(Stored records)

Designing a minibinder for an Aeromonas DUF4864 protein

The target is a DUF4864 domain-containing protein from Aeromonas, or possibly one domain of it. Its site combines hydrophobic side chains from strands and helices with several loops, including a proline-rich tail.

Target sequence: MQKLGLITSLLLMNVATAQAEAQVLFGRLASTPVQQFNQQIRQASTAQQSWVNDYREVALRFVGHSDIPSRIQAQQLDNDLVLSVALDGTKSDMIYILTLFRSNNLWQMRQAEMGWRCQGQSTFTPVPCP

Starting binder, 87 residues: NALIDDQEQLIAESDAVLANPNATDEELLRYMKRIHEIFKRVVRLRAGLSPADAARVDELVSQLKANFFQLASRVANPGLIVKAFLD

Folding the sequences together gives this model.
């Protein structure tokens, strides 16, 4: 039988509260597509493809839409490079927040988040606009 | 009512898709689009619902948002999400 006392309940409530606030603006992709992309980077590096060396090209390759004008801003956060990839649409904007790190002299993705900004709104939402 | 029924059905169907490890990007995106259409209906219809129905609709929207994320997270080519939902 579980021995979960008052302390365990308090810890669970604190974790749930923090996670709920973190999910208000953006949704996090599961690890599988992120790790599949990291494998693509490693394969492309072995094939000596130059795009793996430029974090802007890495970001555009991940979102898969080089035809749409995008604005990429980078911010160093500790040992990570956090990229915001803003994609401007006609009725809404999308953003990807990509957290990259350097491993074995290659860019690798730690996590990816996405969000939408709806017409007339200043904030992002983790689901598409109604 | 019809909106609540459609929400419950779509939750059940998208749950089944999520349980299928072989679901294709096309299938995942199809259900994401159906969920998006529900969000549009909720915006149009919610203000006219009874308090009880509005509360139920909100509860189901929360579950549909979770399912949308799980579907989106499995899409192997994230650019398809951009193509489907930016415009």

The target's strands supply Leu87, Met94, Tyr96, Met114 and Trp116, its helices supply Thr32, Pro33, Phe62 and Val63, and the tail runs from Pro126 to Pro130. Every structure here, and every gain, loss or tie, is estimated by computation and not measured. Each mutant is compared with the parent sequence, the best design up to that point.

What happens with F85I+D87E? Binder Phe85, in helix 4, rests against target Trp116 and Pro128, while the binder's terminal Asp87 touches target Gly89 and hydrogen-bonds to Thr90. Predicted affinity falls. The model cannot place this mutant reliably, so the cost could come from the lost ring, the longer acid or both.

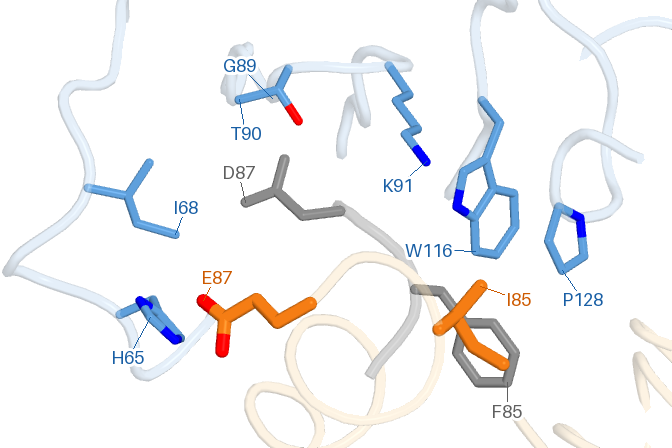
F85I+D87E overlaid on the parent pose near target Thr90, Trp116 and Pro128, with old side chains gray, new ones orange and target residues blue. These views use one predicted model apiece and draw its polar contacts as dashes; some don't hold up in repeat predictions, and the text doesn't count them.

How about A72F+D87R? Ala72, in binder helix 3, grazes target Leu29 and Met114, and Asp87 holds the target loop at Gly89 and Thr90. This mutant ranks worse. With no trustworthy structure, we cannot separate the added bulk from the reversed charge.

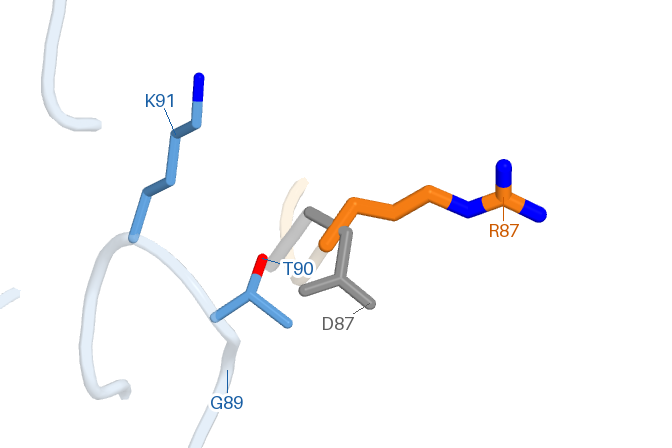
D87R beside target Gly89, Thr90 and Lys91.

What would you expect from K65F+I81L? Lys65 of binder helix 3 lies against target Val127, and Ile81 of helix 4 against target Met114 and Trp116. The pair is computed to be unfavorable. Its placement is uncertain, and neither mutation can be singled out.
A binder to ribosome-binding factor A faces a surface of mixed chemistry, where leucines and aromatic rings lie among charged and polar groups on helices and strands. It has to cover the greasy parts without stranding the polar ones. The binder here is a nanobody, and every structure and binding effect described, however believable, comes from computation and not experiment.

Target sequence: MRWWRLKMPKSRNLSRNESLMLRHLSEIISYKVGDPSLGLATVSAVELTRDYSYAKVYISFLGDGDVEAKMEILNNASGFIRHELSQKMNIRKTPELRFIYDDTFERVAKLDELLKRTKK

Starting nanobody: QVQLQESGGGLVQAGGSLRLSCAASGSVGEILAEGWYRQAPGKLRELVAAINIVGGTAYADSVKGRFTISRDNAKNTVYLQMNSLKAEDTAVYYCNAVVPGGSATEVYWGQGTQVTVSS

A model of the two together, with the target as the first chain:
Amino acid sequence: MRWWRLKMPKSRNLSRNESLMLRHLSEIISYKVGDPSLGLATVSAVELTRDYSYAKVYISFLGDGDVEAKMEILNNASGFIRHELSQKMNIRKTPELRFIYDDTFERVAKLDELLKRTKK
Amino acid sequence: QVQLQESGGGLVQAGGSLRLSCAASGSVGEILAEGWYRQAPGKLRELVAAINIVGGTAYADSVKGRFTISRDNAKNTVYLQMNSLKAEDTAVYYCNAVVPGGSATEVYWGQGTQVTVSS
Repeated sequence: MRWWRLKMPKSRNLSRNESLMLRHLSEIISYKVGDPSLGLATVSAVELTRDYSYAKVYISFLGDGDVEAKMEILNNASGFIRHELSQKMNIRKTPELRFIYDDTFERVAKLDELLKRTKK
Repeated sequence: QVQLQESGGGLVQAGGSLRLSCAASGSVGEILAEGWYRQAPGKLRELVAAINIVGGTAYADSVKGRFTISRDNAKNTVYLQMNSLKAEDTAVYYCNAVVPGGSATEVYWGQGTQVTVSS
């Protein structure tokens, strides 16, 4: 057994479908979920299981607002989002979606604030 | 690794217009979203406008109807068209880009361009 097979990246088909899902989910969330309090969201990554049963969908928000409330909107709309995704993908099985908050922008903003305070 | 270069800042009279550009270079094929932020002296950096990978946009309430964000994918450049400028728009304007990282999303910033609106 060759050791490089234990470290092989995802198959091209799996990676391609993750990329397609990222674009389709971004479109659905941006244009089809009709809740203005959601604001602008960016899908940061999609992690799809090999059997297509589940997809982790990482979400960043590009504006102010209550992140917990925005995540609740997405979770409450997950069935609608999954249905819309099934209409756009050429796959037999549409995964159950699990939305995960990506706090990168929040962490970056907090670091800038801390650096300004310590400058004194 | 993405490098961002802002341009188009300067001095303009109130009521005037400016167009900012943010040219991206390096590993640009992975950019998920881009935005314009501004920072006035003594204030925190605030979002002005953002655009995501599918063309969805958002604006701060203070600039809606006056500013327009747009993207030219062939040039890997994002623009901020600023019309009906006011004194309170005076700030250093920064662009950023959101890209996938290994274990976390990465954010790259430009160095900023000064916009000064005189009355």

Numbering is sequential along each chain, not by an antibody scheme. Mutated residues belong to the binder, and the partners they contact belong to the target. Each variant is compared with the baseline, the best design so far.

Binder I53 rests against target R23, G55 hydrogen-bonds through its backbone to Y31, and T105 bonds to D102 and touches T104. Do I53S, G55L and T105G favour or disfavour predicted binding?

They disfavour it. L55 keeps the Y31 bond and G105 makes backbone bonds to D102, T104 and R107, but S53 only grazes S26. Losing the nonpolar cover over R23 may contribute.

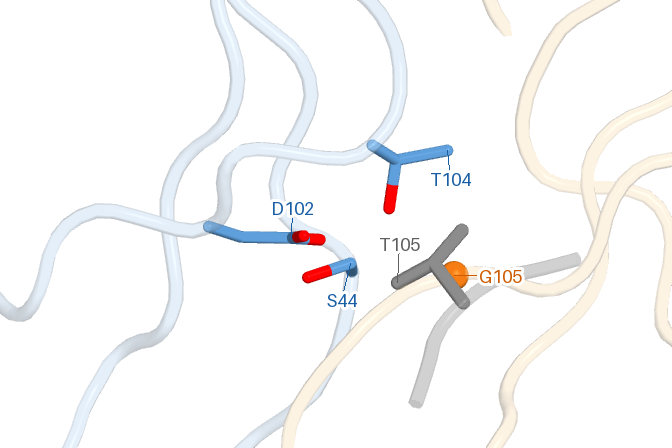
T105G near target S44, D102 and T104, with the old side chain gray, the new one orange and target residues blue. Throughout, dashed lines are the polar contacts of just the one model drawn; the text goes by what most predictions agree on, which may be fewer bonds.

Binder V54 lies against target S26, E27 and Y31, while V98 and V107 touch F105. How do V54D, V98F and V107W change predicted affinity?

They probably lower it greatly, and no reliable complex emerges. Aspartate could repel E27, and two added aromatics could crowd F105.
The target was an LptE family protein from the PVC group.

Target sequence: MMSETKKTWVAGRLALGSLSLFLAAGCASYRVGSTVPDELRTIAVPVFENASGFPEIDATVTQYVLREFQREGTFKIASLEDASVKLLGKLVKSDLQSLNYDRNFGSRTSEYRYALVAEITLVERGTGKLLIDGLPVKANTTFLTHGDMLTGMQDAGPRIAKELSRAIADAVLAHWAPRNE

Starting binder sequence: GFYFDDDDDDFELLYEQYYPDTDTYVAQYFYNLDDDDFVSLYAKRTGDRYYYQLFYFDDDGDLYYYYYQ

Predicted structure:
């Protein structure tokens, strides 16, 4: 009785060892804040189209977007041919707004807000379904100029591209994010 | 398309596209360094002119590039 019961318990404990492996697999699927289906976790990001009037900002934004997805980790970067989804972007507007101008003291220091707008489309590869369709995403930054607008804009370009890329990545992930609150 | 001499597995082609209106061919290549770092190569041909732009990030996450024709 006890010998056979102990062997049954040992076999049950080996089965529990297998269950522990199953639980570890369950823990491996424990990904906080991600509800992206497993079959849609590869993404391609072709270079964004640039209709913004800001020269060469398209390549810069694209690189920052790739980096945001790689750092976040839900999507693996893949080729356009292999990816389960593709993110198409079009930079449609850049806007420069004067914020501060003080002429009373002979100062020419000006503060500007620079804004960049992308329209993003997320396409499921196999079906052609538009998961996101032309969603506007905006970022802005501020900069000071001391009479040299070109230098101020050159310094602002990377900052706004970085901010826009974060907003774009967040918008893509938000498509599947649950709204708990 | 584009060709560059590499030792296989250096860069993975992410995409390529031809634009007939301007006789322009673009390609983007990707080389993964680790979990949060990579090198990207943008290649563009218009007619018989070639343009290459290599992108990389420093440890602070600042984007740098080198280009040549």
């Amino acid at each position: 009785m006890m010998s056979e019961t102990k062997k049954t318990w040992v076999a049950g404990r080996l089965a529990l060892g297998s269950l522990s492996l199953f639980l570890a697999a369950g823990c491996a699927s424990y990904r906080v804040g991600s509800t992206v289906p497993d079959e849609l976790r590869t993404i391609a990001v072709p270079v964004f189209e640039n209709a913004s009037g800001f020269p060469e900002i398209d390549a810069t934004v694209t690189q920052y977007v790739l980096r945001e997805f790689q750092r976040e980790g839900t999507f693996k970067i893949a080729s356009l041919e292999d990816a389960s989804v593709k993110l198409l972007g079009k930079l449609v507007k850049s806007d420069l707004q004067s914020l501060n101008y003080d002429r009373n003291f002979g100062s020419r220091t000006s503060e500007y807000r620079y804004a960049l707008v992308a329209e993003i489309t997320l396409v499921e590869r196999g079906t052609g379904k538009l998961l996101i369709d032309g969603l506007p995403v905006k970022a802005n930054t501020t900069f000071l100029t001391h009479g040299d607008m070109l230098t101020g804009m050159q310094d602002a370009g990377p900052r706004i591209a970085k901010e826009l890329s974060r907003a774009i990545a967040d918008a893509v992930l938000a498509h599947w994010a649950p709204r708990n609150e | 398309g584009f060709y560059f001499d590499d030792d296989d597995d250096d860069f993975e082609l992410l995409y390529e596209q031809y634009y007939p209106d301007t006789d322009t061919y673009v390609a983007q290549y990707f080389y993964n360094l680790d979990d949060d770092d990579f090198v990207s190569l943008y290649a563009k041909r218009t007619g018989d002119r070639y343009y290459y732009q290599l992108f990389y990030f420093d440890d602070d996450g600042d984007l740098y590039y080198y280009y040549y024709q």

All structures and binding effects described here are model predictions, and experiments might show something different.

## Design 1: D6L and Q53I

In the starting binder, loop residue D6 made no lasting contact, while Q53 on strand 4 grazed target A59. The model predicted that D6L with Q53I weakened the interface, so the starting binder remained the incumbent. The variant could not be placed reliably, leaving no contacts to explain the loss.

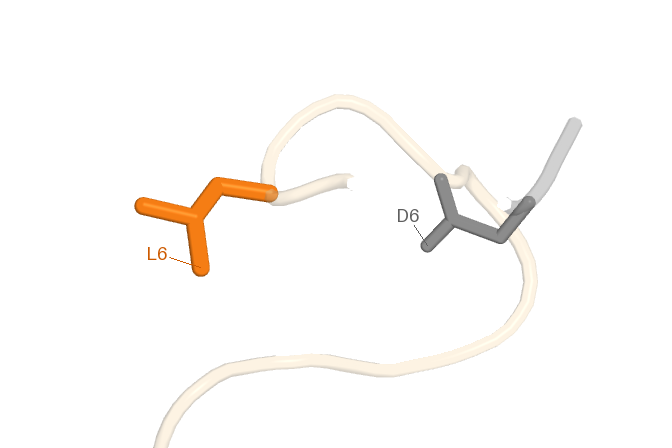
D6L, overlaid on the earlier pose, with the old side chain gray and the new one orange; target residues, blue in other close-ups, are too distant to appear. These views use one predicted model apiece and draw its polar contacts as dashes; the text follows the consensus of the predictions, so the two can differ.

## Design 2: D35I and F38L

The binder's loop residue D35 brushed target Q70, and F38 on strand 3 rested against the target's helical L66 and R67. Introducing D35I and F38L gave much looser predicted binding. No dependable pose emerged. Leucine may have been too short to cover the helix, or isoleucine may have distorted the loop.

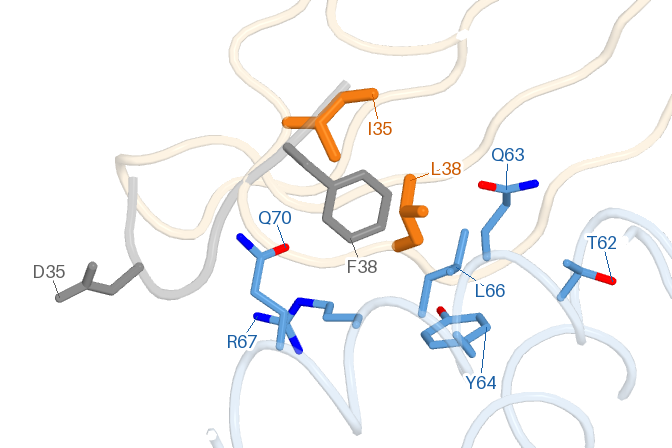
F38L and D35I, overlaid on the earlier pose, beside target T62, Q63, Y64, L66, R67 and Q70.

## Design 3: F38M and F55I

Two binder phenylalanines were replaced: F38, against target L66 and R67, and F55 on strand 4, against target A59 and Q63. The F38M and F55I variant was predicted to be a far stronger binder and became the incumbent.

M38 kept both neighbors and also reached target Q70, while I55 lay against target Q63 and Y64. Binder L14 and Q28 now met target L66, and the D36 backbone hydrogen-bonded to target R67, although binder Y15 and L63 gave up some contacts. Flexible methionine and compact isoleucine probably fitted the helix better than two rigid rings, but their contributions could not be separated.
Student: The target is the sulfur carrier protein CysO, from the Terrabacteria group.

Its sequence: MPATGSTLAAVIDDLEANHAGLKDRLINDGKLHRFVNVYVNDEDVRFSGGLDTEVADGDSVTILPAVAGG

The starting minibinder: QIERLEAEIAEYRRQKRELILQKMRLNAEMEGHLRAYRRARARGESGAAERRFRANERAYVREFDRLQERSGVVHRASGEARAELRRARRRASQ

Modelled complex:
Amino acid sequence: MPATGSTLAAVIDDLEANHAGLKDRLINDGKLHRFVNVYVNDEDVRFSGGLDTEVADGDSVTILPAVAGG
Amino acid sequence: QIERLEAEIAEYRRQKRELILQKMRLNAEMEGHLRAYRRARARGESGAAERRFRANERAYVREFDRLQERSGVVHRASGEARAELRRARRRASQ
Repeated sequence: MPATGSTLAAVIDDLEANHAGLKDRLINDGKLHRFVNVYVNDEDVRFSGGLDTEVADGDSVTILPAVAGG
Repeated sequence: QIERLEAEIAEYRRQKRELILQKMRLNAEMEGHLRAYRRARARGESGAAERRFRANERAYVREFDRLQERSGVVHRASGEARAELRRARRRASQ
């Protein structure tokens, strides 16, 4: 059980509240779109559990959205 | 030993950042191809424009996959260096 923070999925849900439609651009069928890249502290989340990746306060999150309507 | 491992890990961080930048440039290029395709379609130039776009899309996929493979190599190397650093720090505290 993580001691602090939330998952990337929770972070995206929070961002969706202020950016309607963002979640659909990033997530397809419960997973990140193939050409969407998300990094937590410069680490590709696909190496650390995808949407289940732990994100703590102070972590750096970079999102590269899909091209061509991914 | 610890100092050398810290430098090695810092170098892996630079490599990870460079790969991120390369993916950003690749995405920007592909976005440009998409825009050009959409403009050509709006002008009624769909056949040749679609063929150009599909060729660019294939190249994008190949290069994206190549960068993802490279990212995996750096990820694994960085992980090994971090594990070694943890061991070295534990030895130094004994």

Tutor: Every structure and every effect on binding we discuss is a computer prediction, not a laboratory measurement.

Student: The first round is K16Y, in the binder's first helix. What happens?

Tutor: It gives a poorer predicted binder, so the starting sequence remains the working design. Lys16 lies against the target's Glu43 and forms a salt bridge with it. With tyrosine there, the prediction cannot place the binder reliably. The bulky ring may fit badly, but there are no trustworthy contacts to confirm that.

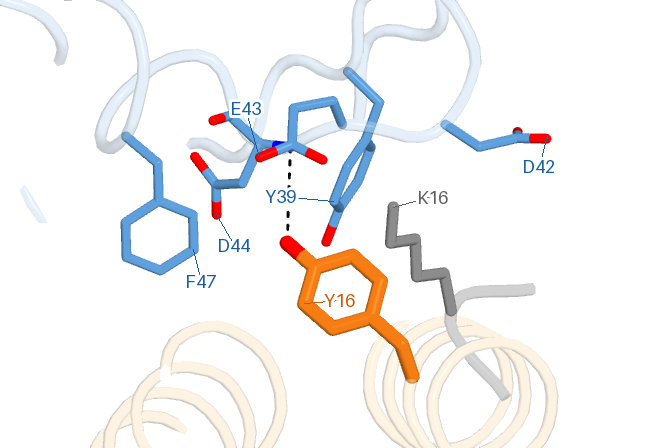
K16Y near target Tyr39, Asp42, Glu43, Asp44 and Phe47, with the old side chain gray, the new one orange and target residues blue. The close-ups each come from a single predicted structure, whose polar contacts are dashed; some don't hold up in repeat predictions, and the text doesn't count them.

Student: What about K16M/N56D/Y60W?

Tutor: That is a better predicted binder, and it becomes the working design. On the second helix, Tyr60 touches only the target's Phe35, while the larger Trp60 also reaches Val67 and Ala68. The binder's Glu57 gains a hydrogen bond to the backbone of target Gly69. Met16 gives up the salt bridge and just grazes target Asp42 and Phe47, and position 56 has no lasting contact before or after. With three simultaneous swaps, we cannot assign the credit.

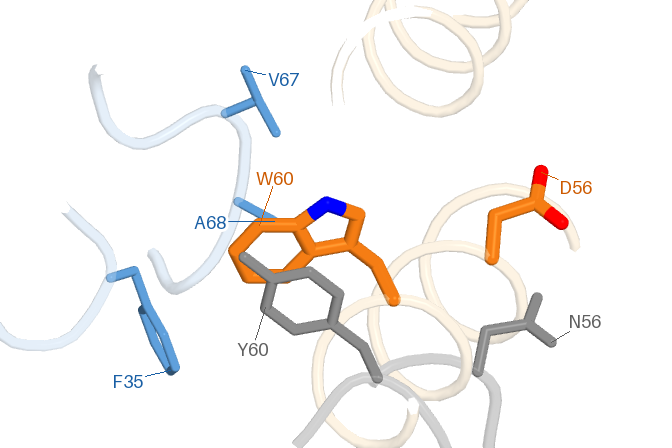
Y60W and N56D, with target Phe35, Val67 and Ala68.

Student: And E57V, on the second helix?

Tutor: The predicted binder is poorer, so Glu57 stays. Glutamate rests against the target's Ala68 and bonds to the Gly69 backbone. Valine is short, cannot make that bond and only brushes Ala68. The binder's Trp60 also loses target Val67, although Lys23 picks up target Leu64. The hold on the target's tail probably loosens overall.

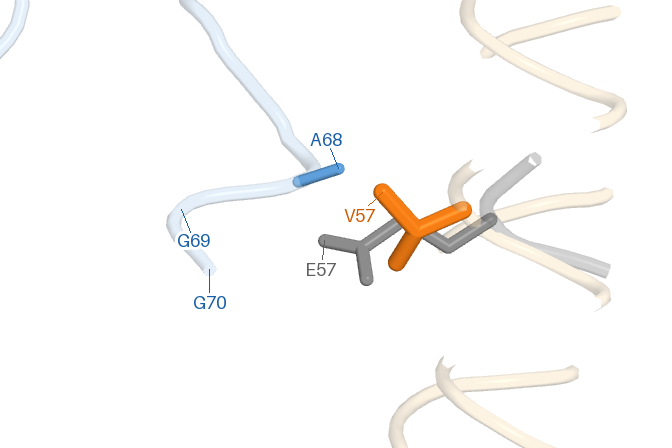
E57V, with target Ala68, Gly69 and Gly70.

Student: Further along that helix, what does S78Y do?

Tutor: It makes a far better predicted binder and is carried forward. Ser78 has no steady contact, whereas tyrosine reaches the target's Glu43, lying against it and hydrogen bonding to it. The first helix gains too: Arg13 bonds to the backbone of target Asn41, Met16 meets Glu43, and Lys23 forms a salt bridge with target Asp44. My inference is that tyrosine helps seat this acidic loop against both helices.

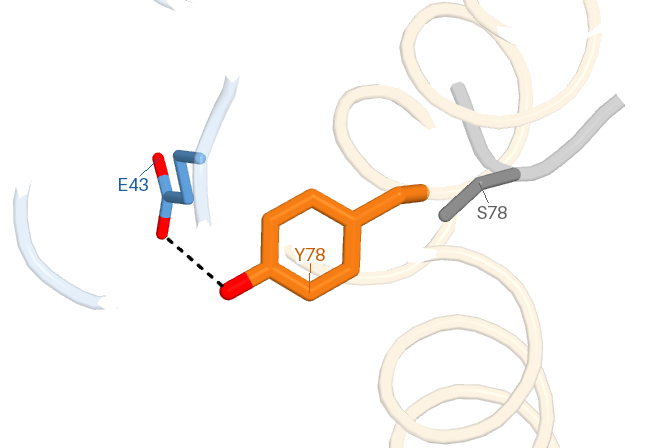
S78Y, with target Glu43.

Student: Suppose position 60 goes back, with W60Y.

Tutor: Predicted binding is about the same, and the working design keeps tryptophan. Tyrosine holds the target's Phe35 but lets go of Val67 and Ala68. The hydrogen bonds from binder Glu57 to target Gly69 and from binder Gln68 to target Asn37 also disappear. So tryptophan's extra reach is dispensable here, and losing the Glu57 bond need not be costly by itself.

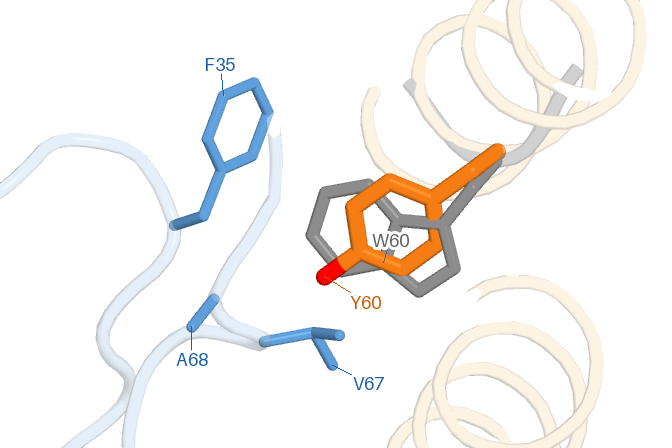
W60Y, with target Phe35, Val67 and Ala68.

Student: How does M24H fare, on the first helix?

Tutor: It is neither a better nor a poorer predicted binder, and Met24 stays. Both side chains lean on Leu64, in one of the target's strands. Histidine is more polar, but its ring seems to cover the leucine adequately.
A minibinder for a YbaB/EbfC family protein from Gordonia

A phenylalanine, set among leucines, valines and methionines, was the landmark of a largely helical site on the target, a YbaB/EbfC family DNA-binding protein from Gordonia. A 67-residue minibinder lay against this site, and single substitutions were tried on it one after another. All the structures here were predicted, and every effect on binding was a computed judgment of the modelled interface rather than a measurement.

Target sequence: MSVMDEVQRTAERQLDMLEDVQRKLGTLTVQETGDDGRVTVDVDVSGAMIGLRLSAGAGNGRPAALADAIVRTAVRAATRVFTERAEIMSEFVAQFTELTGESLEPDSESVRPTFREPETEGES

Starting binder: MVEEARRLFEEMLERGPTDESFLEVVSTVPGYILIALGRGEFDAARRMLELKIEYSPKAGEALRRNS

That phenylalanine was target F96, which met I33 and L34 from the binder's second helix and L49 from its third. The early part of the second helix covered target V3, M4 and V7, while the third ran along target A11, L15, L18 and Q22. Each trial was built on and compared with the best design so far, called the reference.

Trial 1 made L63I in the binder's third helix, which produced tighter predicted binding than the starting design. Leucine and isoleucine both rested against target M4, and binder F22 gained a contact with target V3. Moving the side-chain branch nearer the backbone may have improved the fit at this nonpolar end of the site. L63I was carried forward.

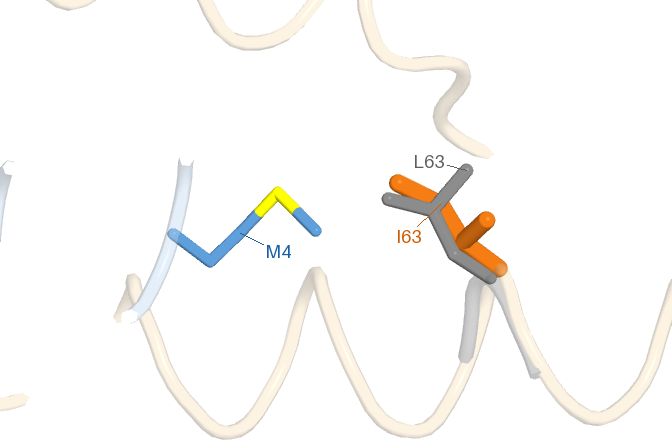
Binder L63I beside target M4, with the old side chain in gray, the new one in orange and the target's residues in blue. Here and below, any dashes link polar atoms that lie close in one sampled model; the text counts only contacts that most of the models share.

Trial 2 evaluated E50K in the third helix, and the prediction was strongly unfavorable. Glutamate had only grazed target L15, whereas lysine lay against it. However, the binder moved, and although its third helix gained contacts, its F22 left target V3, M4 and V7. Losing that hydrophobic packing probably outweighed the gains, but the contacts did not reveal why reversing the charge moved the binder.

> _WHAT YOU HAVE TO DO_
Going through the records above, count the lines that include the word "nonpolar". Give the number alone.

> _WRITTEN RESPONSE_
2